Relative transcript levels of pyrimidine nucleotide metabolism genes in pyd mutants. Arabidopsis seedlings (16-d-old) grown on plates containing half-strength Murashige and Skoog (MS) medium with 0.5% sucrose were analysed by quantitative real-time reverse transcriptase-polymerase chain reaction (RT-PCR). Values are calculated as the difference of the Ct value from EF1α taken to the power of efficiency. Each bar represents the expression of the gene in question in the respective mutant relative to the expression in the wild-type. Each bar represents the mean values of six individual seedlings. Measurements were repeated twice.

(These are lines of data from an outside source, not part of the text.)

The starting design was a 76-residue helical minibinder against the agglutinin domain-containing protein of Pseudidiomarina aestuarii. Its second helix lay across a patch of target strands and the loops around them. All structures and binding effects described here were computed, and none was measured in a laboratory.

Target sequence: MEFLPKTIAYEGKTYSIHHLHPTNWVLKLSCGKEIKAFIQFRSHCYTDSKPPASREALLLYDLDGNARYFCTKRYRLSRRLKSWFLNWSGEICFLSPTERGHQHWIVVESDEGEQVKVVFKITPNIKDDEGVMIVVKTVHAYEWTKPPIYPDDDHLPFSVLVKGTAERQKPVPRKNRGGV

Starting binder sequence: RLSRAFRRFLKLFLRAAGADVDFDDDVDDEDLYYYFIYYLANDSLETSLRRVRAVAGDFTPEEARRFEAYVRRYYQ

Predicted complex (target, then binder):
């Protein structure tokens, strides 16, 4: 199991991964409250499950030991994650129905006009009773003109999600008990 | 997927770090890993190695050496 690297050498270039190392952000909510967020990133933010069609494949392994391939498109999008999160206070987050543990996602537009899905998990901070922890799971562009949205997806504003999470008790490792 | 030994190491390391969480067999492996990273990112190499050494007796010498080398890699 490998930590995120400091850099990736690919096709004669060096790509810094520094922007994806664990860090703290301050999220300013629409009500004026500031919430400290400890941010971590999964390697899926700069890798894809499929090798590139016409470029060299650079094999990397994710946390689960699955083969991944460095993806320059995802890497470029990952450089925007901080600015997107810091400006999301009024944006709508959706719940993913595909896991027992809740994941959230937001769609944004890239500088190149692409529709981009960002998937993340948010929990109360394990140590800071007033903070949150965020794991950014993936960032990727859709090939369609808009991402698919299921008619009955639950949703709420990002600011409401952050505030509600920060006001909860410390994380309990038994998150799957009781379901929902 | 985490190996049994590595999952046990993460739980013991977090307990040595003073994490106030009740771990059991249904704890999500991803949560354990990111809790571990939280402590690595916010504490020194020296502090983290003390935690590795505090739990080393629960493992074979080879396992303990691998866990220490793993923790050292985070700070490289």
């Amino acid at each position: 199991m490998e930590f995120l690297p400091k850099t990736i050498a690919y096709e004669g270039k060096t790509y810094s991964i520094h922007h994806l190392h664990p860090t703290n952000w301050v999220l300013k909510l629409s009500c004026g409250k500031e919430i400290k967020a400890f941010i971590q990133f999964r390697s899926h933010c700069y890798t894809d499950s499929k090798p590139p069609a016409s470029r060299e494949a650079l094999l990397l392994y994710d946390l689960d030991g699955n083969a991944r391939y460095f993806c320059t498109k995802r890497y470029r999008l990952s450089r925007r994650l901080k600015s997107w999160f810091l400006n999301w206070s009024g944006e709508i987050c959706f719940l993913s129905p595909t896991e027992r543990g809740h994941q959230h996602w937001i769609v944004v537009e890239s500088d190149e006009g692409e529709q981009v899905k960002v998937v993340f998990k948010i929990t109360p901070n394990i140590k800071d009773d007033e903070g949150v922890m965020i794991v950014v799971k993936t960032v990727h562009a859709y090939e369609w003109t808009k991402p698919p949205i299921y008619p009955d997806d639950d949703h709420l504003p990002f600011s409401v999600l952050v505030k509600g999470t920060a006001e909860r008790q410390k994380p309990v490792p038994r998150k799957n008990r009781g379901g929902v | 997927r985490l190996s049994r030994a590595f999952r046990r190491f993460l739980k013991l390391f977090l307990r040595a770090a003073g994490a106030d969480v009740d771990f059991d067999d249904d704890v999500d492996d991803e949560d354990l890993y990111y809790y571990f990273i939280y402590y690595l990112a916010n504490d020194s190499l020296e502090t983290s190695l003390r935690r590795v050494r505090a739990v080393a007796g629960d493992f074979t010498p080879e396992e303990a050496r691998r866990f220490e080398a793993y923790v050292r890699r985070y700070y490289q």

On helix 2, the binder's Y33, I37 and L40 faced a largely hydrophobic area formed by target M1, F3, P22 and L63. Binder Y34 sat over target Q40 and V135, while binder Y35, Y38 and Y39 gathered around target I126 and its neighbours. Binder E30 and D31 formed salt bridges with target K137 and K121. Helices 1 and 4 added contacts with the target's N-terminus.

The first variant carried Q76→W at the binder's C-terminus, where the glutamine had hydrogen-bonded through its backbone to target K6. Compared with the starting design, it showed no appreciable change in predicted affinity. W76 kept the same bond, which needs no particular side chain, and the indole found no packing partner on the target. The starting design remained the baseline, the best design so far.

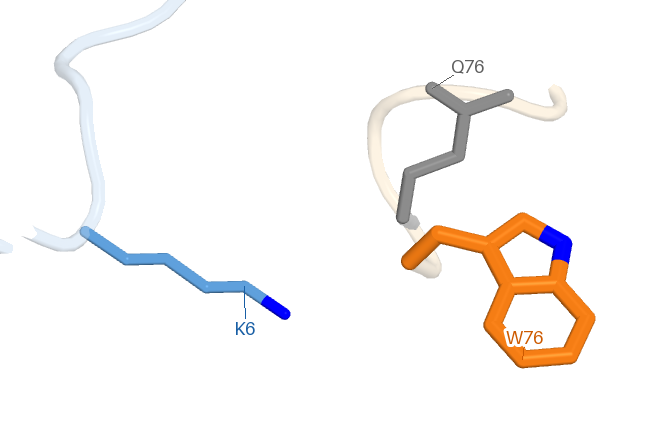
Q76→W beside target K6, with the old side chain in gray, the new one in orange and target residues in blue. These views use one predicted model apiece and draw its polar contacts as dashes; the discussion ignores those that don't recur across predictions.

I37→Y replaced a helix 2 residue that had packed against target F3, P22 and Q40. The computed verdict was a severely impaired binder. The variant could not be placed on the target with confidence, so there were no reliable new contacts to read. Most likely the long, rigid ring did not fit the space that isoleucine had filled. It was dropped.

Significant differences (P < 0.05) using unpaired two-tailed t-tests are marked with an asterisk. CARA, carbamoylphosphate synthase, small subunit EC 6.3.5.5; CARB, carbamoylphosphate synthase, large subunit EC 6.3.5.5; NDK, nucleoside diphosphate kinase EC 2.7.4.6; PYRB, aspartate transcarbamoylase EC 2.1.3.2; PYRC, dihydroorotase EC 3.5.2.3; PYRD, dihydroorotate dehydrogenase EC 1.3.99.11; PYRFF, UMP synthase EC 2.4.2.10 and EC 4.1.1.23; PYRR, uracil phosphoribosyl transferase EC 2.4.2.9; UK, uridine kinase EC 2.7.1.48; UMK, uridine monophosphate kinase EC 2.7.4.4; UPRT, uracil phosphoribosyl transferase-like EC 2.4.2.9; URH, uridine nucleosidase EC 3.2.2.3.

Fig. 8

Growth of wild-type PYD and pyd mutant Arabidopsis plants in sterile culture on media containing either no nitrogen (−N), or 1 mm uracil (1 mm Ura). Complete rosettes were harvested after 38 d of growth and the fresh weight was recorded. Values represent the means ± standard error of at least 22 individual seedlings. Significant differences compared with PYD in each group (P < 0.05) using unpaired two-tailed t-tests are marked with an asterisk.

Fig. 7

[2-¹⁴C]-Uracil (Ura) metabolism by Arabidopsis seedlings. (a) Total incorporated label and distribution within catabolic (¹⁴CO₂), perchloric acid (PCA)-soluble (nucleobases, nucleosides, nucleotides, nucleoside diphosphate sugars) and PCA-insoluble (DNA and RNA) pools. Data are expressed on a nmol Ura g⁻¹ fresh weight basis and represent the means ± standard error of three biological replicates. Unpaired two-tailed t-tests were used to compare labelling data for wild-type PYD and pyd mutant plants. Significant differences with P < 0.05 are labelled with an asterisk. (b) Metabolite labelling as a percentage of total incorporated Ura. The size of the circle represents the amount of Ura that was taken up by the respective seedling culture.